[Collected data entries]
------------------------------------------------

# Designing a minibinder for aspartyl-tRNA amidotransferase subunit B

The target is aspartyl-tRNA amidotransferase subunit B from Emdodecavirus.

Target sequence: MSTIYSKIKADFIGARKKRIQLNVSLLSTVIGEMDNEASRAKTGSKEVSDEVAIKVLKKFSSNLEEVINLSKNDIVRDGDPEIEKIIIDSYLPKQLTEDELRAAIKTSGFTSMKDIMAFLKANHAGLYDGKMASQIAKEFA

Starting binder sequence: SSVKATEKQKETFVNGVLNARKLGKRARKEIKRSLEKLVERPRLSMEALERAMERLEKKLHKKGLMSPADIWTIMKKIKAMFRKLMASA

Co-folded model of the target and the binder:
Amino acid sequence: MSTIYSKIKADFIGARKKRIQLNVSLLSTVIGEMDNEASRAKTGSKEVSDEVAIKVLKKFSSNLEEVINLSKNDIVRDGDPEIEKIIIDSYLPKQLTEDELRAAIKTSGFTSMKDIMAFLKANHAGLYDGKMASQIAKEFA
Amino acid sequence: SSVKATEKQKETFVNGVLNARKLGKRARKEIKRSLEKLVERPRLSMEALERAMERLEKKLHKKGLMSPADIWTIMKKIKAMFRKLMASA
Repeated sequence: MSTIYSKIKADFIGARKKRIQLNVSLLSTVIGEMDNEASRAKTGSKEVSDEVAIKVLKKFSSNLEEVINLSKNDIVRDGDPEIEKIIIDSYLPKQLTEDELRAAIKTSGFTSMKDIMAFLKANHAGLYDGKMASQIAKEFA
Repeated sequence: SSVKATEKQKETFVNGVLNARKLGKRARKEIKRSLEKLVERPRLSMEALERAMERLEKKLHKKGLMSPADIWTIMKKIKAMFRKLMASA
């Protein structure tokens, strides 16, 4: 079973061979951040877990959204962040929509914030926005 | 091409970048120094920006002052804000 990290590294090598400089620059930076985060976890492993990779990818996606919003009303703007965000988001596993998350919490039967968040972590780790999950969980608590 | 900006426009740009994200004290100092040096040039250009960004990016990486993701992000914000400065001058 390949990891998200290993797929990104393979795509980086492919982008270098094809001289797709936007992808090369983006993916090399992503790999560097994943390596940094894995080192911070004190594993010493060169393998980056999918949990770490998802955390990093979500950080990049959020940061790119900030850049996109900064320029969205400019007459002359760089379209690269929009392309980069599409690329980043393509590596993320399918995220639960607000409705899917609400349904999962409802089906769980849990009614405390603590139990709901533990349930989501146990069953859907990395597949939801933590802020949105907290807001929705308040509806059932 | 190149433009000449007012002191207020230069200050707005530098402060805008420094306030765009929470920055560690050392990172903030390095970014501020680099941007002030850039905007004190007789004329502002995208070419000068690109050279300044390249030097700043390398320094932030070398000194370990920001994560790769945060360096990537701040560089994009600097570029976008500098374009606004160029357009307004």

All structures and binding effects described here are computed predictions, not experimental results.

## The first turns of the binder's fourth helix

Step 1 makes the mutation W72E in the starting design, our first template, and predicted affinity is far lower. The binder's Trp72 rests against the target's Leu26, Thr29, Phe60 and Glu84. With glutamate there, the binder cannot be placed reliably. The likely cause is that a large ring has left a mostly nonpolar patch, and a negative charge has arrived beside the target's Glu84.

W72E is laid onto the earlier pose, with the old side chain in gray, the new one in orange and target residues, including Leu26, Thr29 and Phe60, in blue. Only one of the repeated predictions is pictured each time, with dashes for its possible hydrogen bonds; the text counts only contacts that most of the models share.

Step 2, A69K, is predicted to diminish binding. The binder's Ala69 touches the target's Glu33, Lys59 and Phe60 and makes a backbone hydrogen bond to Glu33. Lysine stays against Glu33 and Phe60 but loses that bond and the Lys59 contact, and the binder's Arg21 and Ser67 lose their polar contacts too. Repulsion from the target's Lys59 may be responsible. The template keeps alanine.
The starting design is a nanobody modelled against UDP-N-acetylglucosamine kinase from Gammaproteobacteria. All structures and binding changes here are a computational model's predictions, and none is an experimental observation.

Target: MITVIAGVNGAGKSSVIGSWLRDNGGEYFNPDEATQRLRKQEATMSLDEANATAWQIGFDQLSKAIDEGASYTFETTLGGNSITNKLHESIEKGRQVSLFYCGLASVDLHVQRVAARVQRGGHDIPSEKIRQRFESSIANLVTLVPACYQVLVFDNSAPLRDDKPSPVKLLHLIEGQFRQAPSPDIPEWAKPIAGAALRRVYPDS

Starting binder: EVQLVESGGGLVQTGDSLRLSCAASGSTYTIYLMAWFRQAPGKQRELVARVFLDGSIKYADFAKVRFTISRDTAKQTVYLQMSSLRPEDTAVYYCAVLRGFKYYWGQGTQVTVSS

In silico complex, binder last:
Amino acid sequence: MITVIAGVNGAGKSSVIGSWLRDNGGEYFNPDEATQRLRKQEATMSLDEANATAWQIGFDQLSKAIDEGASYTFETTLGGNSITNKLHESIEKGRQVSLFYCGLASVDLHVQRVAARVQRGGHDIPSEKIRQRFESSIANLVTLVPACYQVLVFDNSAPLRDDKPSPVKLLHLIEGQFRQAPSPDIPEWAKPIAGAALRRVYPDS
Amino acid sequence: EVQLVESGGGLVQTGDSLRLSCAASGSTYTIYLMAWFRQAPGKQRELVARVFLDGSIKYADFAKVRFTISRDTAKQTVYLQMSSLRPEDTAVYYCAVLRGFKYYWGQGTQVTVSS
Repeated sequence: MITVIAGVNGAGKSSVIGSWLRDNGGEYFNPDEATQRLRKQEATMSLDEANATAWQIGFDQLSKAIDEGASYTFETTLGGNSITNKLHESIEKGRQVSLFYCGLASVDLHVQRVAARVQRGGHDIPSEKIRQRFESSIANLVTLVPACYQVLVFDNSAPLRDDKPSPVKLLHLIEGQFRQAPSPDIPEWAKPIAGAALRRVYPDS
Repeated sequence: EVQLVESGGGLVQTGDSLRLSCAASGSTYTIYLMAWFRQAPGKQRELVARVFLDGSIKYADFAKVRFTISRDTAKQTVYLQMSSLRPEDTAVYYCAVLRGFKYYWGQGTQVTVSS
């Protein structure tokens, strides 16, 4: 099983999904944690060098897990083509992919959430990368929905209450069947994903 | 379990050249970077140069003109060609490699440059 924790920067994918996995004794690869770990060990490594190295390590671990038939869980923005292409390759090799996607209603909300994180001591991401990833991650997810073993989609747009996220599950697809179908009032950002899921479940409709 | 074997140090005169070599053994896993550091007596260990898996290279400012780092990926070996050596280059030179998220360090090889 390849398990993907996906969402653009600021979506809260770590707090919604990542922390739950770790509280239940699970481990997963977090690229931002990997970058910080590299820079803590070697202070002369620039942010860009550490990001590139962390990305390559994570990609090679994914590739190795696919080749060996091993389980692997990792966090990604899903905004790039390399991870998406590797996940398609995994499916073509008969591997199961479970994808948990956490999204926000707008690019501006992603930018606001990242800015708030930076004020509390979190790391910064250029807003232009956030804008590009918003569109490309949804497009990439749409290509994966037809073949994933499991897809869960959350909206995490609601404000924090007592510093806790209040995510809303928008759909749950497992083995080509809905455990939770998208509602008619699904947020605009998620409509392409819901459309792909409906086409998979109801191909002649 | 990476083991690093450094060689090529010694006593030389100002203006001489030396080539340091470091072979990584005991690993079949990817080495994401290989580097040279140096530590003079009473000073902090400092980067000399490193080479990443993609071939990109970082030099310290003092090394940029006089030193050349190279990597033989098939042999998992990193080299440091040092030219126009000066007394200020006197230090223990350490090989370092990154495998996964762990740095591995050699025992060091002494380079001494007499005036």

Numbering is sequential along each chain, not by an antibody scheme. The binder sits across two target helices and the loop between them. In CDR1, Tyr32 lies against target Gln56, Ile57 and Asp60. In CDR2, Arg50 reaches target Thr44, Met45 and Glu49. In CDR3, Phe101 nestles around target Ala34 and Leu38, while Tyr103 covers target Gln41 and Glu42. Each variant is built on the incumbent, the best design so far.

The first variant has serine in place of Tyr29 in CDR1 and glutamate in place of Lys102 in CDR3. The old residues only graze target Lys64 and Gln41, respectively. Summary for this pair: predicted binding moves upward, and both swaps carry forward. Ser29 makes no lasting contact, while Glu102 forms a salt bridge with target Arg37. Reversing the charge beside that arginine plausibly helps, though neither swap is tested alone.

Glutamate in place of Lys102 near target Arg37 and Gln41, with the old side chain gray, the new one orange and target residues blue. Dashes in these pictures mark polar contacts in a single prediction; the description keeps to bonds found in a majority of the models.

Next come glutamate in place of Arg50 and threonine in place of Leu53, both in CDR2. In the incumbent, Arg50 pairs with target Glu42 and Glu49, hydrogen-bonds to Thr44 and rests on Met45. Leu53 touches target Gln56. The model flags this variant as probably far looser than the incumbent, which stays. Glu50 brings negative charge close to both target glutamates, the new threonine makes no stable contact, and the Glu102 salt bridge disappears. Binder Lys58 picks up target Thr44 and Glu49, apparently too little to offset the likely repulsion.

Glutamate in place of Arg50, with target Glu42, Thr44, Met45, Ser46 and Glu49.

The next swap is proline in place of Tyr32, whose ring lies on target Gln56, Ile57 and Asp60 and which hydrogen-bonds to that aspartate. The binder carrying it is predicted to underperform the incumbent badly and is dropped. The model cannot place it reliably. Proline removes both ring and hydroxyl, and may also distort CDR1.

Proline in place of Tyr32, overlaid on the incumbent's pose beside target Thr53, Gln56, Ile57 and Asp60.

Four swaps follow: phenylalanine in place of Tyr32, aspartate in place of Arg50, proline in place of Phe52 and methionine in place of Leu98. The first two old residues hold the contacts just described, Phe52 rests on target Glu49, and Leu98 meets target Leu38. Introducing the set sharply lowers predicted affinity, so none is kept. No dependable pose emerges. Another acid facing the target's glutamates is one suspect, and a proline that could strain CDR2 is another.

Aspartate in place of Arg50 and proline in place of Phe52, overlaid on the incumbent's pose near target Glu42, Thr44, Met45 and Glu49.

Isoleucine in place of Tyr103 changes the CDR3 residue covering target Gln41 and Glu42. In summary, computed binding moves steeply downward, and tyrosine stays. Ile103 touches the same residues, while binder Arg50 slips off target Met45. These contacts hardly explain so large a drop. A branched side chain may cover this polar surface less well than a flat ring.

------------------------------------------------

* EXERCISE OBJECTIVE
Provide the number of lines above containing "cannot" and nothing else.

* RESPONSE AREA
2